> _Problem to work on_
Here the job is to transcribe only the lines from the one containing "I54D, overlaid on" through the last line below, exactly as written; please leave out pictures.

BEGIN Extracted data

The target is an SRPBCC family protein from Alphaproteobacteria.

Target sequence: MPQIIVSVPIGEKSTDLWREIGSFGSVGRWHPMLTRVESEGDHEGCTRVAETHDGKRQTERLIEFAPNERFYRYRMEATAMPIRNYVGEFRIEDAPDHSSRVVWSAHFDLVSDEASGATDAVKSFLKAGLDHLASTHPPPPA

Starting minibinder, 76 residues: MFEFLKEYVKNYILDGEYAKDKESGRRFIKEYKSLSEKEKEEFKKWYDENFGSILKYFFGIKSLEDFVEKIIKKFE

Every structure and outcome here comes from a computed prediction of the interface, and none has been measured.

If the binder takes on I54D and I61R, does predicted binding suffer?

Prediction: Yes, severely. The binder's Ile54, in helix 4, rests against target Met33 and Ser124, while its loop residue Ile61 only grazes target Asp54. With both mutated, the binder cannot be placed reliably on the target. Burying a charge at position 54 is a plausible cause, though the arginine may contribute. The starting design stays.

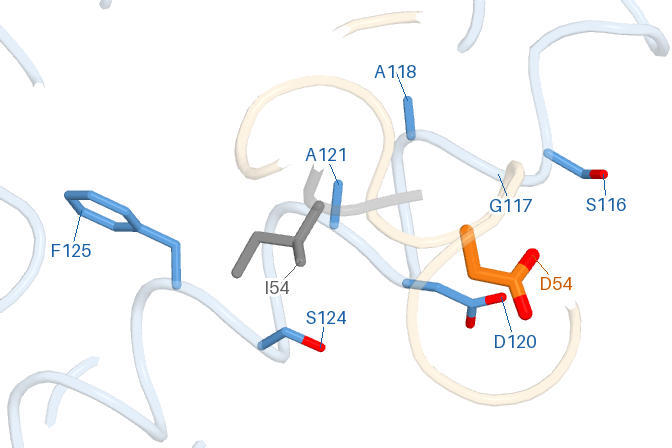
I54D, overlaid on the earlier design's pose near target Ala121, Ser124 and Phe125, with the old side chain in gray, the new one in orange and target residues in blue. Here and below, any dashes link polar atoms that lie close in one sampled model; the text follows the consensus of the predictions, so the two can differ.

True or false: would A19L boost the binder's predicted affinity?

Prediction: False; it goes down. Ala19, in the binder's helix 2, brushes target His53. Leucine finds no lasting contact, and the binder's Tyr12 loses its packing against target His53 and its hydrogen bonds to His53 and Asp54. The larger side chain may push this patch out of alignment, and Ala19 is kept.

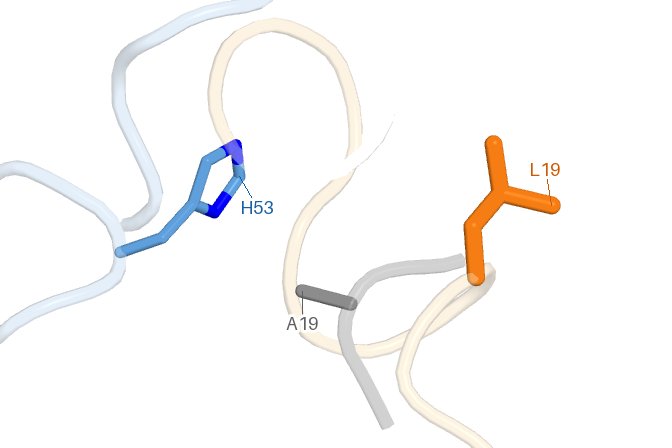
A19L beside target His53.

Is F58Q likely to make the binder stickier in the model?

END Extracted data

> _Solution for this task_
I54D, overlaid on the earlier design's pose near target Ala121, Ser124 and Phe125, with the old side chain in gray, the new one in orange and target residues in blue. Here and below, any dashes link polar atoms that lie close in one sampled model; the text follows the consensus of the predictions, so the two can differ.

True or false: would A19L boost the binder's predicted affinity?

Prediction: False; it goes down. Ala19, in the binder's helix 2, brushes target His53. Leucine finds no lasting contact, and the binder's Tyr12 loses its packing against target His53 and its hydrogen bonds to His53 and Asp54. The larger side chain may push this patch out of alignment, and Ala19 is kept.

A19L beside target His53.

Is F58Q likely to make the binder stickier in the model?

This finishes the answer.